Катка слегка вздрогнула и встала.
— Пойдем, Гонзик, — сказала она, пряча от него заплаканные глаза.
Они пошли по булыжной мостовой старого города. Гонзик был немного разочарован, но вместе с тем и взволнован. Он взял Катку под руку и чуть-чуть огорчился, что она как будто даже не заметила этого. Они остановились на перекрестке: здесь кончалось средневековье и жизнь делала скачок сразу через четыре столетия: «форды» и «паккарды» катили по асфальту, визжали клаксоны бешено мчавшихся «джипов» американской военной полиции, а на тротуарах околачивались жующие резинку солдаты в гимнастерках цвета хаки.
— Почему решилась вернуться домой та девушка, о которой вы рассказывали?
В феврале она убежала со своим другом, но их любовь не выдержала здешних невзгод. Он бросил ее и завербовался во французский Иностранный легион. А потом девушка получила весть, что он там застрелился.
23
Папаша Кодл, уединившись в своем кабинете, вынул из ящика письменного стола электрическую бритву — вечером придут гости, да и надо же чем-то заполнить служебное время. Но едва лишь машинка зажужжала около его уха, в комнату вошел Капитан.
— Шеф, из нашей комнаты исчезла Ганка.
Папаша Кодл приподнял правую бровь.
— И давно вы пользуетесь ее продовольственной карточкой?
— Она удрала всего два дня назад и захватила с собой чемодан. У нее не хватило благородства оставить свои карточки соседям по комнате.
— А Ирена?
— Ничего не знает или знает, но не говорит.

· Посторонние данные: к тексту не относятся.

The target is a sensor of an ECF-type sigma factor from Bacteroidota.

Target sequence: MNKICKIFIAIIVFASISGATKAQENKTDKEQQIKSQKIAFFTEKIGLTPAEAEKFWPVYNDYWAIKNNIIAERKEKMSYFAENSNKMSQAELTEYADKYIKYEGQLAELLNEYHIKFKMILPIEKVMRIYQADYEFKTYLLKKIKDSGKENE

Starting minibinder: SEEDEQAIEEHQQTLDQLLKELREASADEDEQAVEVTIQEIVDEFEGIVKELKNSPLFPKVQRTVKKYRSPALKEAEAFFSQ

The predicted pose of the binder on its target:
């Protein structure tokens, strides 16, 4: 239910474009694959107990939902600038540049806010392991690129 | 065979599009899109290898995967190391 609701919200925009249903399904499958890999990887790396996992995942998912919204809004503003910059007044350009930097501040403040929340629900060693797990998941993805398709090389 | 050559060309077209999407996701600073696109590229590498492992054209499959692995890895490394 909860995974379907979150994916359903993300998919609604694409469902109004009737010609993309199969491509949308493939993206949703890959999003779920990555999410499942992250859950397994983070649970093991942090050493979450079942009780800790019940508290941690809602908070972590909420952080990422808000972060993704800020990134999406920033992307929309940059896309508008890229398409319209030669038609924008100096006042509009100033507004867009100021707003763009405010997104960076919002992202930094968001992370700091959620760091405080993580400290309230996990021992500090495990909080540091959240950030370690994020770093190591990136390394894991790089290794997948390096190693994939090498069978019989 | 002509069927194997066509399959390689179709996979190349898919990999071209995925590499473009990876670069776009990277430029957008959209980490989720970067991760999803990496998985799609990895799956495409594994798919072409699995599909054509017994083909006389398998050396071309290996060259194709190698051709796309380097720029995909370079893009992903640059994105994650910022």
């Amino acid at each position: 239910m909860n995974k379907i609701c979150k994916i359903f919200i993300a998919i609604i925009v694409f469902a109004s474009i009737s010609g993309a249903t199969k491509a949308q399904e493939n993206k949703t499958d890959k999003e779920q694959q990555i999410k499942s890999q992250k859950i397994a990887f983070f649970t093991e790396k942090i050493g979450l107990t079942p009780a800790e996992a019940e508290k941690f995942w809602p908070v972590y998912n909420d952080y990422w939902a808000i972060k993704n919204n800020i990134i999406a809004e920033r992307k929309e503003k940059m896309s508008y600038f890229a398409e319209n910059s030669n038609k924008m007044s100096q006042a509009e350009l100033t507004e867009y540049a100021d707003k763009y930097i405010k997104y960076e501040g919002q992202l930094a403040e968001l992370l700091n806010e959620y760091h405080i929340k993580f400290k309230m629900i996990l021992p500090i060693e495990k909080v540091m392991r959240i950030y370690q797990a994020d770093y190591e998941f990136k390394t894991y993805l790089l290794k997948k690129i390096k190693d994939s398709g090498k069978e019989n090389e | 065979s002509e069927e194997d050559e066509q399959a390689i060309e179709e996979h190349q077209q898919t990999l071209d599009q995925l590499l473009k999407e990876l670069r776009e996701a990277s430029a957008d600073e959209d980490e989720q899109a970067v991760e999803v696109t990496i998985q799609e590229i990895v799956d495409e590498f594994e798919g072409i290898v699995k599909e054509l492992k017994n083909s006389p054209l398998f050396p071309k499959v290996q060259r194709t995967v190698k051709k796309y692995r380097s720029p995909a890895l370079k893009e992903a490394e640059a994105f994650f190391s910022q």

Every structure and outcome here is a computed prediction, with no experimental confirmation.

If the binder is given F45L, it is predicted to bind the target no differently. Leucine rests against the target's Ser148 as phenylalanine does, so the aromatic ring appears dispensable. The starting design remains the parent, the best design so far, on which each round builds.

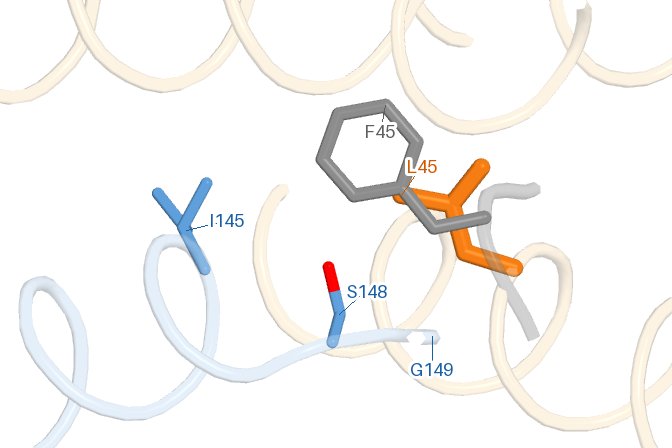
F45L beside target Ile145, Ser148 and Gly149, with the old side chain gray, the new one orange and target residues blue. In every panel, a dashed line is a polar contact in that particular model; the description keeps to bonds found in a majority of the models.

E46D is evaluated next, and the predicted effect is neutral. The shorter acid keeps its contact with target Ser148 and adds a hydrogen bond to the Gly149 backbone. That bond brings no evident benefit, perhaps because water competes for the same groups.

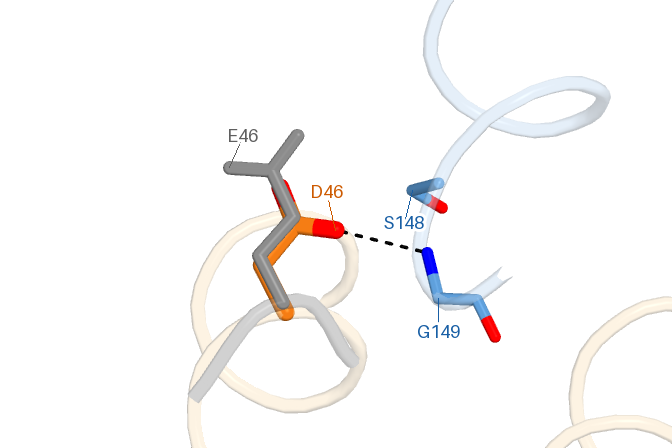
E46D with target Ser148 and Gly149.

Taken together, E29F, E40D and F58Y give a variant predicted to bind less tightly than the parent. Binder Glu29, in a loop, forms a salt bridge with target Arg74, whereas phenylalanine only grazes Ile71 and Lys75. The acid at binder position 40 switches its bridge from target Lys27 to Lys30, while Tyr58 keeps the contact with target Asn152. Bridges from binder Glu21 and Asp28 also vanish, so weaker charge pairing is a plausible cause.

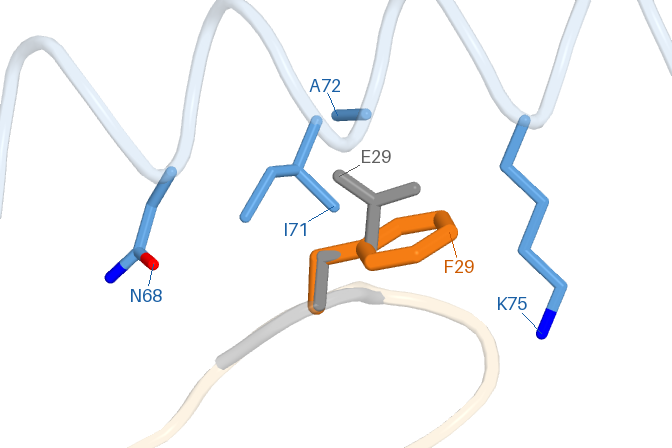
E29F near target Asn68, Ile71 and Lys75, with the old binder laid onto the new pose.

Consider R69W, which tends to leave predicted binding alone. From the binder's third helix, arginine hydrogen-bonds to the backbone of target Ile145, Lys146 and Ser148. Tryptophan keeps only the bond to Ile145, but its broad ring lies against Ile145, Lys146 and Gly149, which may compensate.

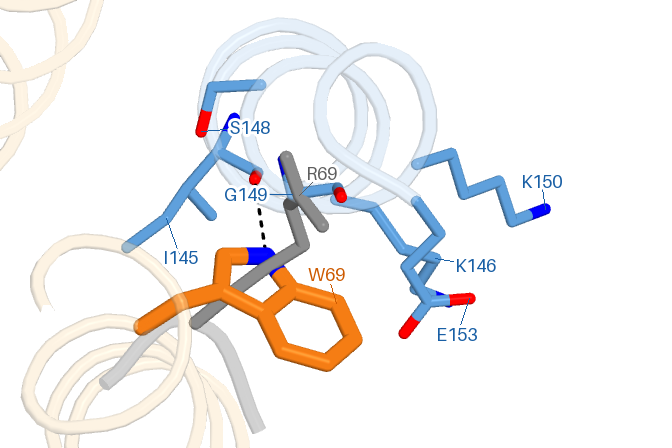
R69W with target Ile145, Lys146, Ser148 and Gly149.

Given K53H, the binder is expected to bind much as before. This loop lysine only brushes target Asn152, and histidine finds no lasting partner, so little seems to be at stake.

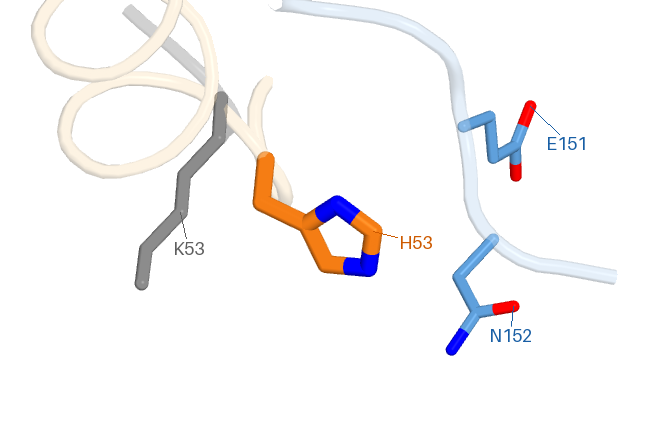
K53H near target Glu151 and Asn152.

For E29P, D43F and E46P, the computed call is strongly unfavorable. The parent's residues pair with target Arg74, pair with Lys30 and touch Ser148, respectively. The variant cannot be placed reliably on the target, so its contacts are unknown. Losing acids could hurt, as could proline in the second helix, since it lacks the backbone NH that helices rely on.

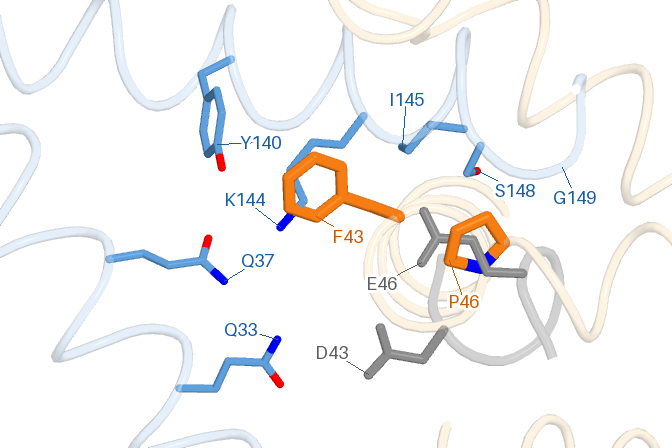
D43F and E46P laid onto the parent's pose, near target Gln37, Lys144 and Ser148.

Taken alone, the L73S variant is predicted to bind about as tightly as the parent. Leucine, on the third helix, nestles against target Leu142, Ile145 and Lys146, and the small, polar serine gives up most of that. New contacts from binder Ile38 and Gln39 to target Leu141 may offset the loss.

— Подождем до завтра, генерал-лейтенант, — Кодл обнял Капитана за плечи, — а потом исключим ее из личного состава. Такова жизнь! Овечки приходят и уходят, только старый пастырь дожидается своей последней весны. Пренебрегла, голубка, теплом отцовского очага. С неделю тому назад я снова заметил нейлоновые чулки на ее толстых ножках. Вспорхнула к солнцу, только как бы ей не войти в хронику Валки в роли Икара! — Кодл отсалютовал Капитану двумя пальцами, дав понять, что аудиенция окончена, и снова включил бритву.
После того как в Валке был роздан ужин, в частную квартиру заместителя начальника лагеря пожаловал лагерный врач с женой. Она удостаивала своим вниманием ужины у папаши Кодла всего лишь раз в месяц, да и то без особой охоты. Доктору посчастливилось нанять квартиру в городе, а потому супруга его смотрела на лагерь сверху вниз: там водились клопы! Хотя квартира папаши Кодла была в этом отношении вне подозрений, госпожа докторша никогда не чувствовала себя здесь хорошо. На своем обычном месте под торшером докторша сидела с опаской, в напряженной позе, брезгливо избегая прислоняться к спинке мягкого кресла.